Properties and Storage Information:
Shipped at conditions-Dry Ice, Appropriate short-term storage conditions--80°C, Appropriate long-term storage conditions--80°C, Aliquoting information-Upon delivery aliquot, Storage information-Avoid freeze / thaw cycle

Supplementary Information:
This supplementary information is collated from multiple sources and compiled automatically.
Hsp70 also known as Heat Shock Protein 70 or HSPA1B is a molecular chaperone with a mass of approximately 70 kDa. It plays a mechanical role by assisting in the proper folding of nascent polypeptide chains and the refolding of misfolded proteins. Researchers often detect Hsp70 using Western blot and immunohistochemistry (IHC) techniques. Hsp70 is widely expressed in many tissues particularly during stress conditions like heat shock where its expression level increases significantly.
Biological function summary
Hsp70 operates by stabilizing intermediate states of folding proteins preventing aggregation and facilitating the correct folding process. It often forms a complex with co-chaperones such as Hsp40 and nucleotide exchange factors. This complex is essential for the protein's activity and function. Additionally Hsp70 participates in protein degradation pathways by guiding misfolded proteins to the proteasome for degradation maintaining cellular homeostasis.
Pathways
This molecular chaperone plays significant roles in the heat shock response and unfolded protein response pathways. Hsp70 interacts closely with proteins such as Hsp90 and co-chaperones which together help protect cells from stress-induced damage. The protein also participates in the JAK/STAT signaling pathway influencing cell proliferation and apoptosis. These interactions suggest an integral role in maintaining cellular integrity during stress conditions.

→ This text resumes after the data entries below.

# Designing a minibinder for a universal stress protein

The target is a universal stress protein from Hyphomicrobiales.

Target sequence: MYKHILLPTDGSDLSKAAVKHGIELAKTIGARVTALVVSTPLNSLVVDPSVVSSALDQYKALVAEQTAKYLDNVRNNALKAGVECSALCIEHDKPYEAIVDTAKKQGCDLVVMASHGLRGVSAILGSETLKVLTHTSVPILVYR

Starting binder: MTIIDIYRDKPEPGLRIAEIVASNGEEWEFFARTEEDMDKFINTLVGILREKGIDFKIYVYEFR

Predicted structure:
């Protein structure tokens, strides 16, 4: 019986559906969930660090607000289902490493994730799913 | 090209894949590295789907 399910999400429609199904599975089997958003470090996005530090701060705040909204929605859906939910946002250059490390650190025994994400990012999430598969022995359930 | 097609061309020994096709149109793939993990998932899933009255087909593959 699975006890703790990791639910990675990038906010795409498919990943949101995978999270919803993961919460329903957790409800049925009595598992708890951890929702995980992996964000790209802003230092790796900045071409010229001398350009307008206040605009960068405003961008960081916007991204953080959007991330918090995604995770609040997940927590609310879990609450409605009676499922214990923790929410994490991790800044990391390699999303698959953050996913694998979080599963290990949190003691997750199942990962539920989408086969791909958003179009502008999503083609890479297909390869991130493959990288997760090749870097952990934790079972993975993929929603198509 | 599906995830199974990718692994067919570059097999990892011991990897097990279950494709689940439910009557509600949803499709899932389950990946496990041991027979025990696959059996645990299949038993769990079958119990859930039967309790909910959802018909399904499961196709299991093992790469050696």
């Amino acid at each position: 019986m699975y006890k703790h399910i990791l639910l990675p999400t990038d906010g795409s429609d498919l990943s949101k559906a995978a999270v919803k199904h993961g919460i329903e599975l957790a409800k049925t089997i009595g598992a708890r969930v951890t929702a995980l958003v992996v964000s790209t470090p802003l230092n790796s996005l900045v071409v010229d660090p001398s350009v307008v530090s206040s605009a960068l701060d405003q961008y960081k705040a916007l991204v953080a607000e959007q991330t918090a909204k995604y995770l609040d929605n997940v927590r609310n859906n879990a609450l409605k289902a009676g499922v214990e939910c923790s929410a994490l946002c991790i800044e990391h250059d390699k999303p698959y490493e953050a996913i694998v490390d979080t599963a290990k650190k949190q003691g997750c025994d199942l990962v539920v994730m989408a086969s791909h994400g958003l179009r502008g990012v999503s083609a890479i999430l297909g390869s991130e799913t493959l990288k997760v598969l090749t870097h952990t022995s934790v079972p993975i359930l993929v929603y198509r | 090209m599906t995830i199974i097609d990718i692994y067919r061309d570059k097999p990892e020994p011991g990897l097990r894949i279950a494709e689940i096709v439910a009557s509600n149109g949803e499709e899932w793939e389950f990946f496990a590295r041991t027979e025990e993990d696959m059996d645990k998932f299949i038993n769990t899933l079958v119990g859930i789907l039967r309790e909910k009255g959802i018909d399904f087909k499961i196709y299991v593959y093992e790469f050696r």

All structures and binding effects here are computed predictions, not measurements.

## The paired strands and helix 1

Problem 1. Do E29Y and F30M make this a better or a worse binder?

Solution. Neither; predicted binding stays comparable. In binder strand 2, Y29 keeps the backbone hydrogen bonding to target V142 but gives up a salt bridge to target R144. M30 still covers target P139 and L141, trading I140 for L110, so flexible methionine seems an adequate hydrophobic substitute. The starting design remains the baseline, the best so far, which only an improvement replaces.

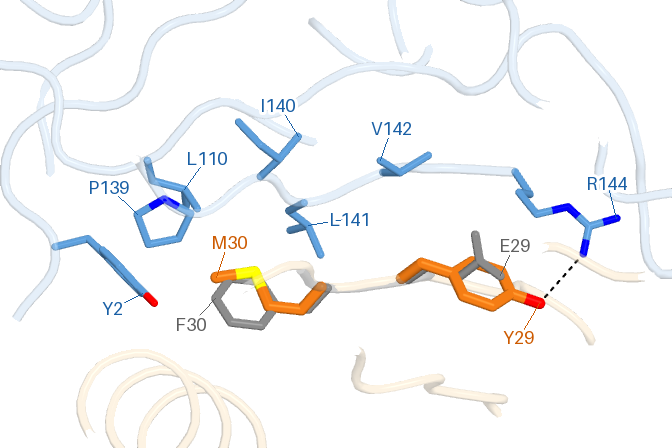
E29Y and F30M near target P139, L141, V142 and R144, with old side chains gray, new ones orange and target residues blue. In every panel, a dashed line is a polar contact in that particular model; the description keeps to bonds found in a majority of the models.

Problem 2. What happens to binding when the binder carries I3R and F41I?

Overexpression of Hsp70 has been associated with various cancers and neurodegenerative diseases. In cancer Hsp70 helps tumor cells survive the hostile tumor microenvironment partly by interacting with anti-apoptotic proteins such as Bcl-2. In neurodegenerative disorders such as Alzheimer's disease Hsp70 associates with amyloid-beta peptides potentially mitigating their aggregation toxicity. These interactions highlight Hsp70's importance in both protective and pathological cellular processes.